Malgré plusieurs renforcements récents de sa législation, l'Allemagne reste une destination privilégiée pour le blanchiment d'argent. Pourtant, les entreprises aussi ont l'obligation légale de jouer un rôle actif dans la lutte contre ce délit. Cet article vous explique en quoi consiste le blanchiment d'argent et la manière dont il exploite les transactions immobilières et en espèces en Allemagne. Découvrez par ailleurs les mesures adoptées par l'État allemand pour lutter contre ce phénomène, les sanctions pénales applicables et où l'Allemagne se situe dans ce domaine par rapport aux autres pays.
Sommaire
- Définition du blanchiment d'argent
- Modes opératoires
- Méthode basée sur les liquidités
- Méthode basée sur les biens immobiliers
- Mesures allemandes de lutte contre le blanchiment d'argent
- Sévérité des sanctions
- Situation de l'Allemagne par rapport aux autres pays
Définition du blanchiment d'argent
Le blanchiment d'argent est décrit comme l'injection dans des circuits financiers et économiques légaux de fonds acquis illégalement. Dans l'impossibilité de simplement déposer leurs gains illégaux sur leur compte bancaire (sous peine d'éveiller les soupçons), les criminels tentent de dissimuler l'origine de ces fonds. Pour ce faire, ils font transiter l'argent via différents comptes ou différentes sociétés, dans le but de faire disparaître toute trace d'activité criminelle. L'« argent sale », généré par exemple grâce au vol, à la corruption, à l'extorsion, aux jeux illégaux ou au commerce d'armes et de stupéfiants, est ainsi converti en « argent propre ». Il échappe ainsi au contrôle de l'État. Le blanchiment d'argent a souvent un lien avec le crime organisé et les organisations mafieuses.

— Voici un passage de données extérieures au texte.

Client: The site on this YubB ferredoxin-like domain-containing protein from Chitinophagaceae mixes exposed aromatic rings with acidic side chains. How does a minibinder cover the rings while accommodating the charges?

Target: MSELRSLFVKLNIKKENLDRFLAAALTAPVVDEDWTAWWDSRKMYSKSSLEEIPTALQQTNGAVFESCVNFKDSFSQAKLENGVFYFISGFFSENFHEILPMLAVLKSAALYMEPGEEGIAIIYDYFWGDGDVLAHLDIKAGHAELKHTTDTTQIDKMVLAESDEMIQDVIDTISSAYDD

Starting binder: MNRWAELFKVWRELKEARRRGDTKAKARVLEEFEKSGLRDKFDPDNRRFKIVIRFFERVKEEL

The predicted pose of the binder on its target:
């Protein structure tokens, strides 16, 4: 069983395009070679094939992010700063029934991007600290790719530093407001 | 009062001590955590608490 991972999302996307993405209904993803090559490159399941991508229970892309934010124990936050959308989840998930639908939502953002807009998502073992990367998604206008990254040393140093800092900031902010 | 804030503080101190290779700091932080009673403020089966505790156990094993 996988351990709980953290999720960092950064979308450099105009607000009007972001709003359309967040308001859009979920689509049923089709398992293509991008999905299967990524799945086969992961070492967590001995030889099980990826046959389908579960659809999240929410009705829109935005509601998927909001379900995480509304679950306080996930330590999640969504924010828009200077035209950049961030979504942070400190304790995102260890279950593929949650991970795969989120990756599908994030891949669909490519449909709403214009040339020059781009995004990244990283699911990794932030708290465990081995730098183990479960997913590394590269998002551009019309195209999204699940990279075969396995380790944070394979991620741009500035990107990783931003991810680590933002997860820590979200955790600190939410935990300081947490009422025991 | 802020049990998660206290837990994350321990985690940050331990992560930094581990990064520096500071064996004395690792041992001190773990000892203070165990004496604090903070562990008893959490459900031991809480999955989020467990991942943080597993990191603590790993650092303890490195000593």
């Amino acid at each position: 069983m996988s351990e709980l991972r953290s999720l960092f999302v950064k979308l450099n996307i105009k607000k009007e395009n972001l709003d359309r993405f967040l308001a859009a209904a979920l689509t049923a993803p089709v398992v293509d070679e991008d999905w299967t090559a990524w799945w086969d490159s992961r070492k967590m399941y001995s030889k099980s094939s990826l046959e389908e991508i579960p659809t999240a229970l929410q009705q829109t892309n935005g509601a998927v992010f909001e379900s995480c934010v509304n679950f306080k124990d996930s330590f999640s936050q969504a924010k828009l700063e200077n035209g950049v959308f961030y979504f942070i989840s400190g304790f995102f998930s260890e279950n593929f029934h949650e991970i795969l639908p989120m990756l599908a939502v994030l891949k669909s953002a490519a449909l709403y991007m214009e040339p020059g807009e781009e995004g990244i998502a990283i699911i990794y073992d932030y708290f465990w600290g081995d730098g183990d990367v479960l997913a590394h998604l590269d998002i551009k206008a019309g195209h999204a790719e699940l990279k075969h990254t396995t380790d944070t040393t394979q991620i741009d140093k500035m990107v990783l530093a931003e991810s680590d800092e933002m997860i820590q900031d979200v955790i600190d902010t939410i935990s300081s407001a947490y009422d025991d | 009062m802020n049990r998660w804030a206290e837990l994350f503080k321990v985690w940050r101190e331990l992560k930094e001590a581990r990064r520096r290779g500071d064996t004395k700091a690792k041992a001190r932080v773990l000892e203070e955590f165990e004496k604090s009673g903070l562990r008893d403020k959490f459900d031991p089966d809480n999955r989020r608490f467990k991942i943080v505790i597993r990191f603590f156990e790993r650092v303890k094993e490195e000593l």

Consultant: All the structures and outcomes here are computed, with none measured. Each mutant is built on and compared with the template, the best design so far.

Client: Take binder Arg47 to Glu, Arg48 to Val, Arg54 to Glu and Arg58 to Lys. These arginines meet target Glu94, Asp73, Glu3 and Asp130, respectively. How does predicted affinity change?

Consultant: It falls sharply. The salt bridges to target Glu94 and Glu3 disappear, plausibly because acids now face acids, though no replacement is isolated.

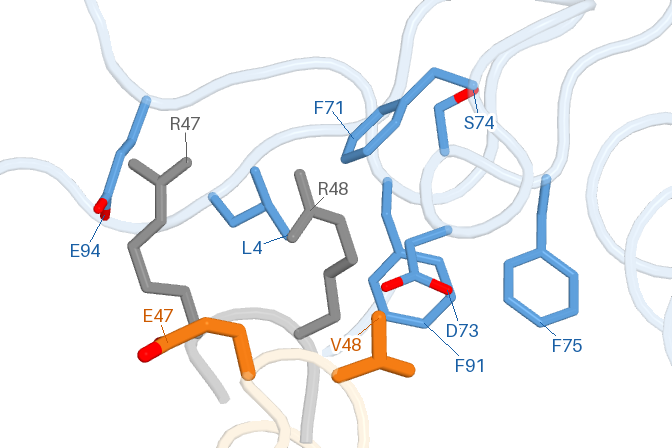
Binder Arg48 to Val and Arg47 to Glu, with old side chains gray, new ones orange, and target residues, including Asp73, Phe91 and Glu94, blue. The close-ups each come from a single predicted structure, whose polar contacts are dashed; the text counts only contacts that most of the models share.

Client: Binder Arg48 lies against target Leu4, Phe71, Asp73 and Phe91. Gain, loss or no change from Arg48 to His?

L'Office des Nations unies contre la drogue et le crime (UNODC) estime que 800 à 2 000 milliards de dollars américains sont blanchis tous les ans dans le monde. Cette situation se veut problématique, car elle engendre pour les trésors publics la perte de milliards en taxes qui devraient être réinvestis pour servir l'intérêt général. Par ailleurs, le blanchiment introduit un désavantage concurrentiel pour les entreprises honnêtes dont les concurrents ont recours à l'argent sale. Outre les défis économiques, ce phénomène pose à la société un autre problème de taille : chaque dollar ou euro blanchi renforce l'emprise du crime organisé et crée un risque pour la sécurité au sens large. Concrètement, le blanchiment d'argent fournit aux criminels et aux terroristes les fonds nécessaires au financement de leurs activités illégales.
Mode opératoire
L'Office fédéral allemand de la police criminelle scinde le processus de blanchiment d'argent en trois étapes. Lors de la première, dite de « placement », l'argent illégal est d'abord injecté dans les circuits économiques légaux, par exemple via le versement d'importantes sommes à des établissements de crédit, le recours à des services de transfert d'argent, ou encore l'achat en numéraire de biens coûteux. L'objectif premier est généralement d'acheminer sur un compte d'importants montants dont l'origine n'est pas connue. En Allemagne comme dans les autres pays, ce processus s'appuie sur l'exploitation de divers types d'établissement, notamment des restaurants, des casinos, des boutiques de paris ou des maisons de jeu. Dans le principe, il est possible de blanchir de l'argent par l'intermédiaire de toute entreprise qui utilise des liquidités. Afin de pouvoir dissimuler des sommes importantes, les criminels privilégient les secteurs où les espèces circulent de façon intensive. Les entreprises d'import-export constituent par ailleurs d'autres façades qui permettent de dissimuler le blanchiment d'argent. Dans cette approche, les malfaiteurs utilisent de faux chiffres d'importation et d'exportation pour injecter leurs gains mal acquis. Elle implique souvent l'utilisation d'importants réseaux et structures.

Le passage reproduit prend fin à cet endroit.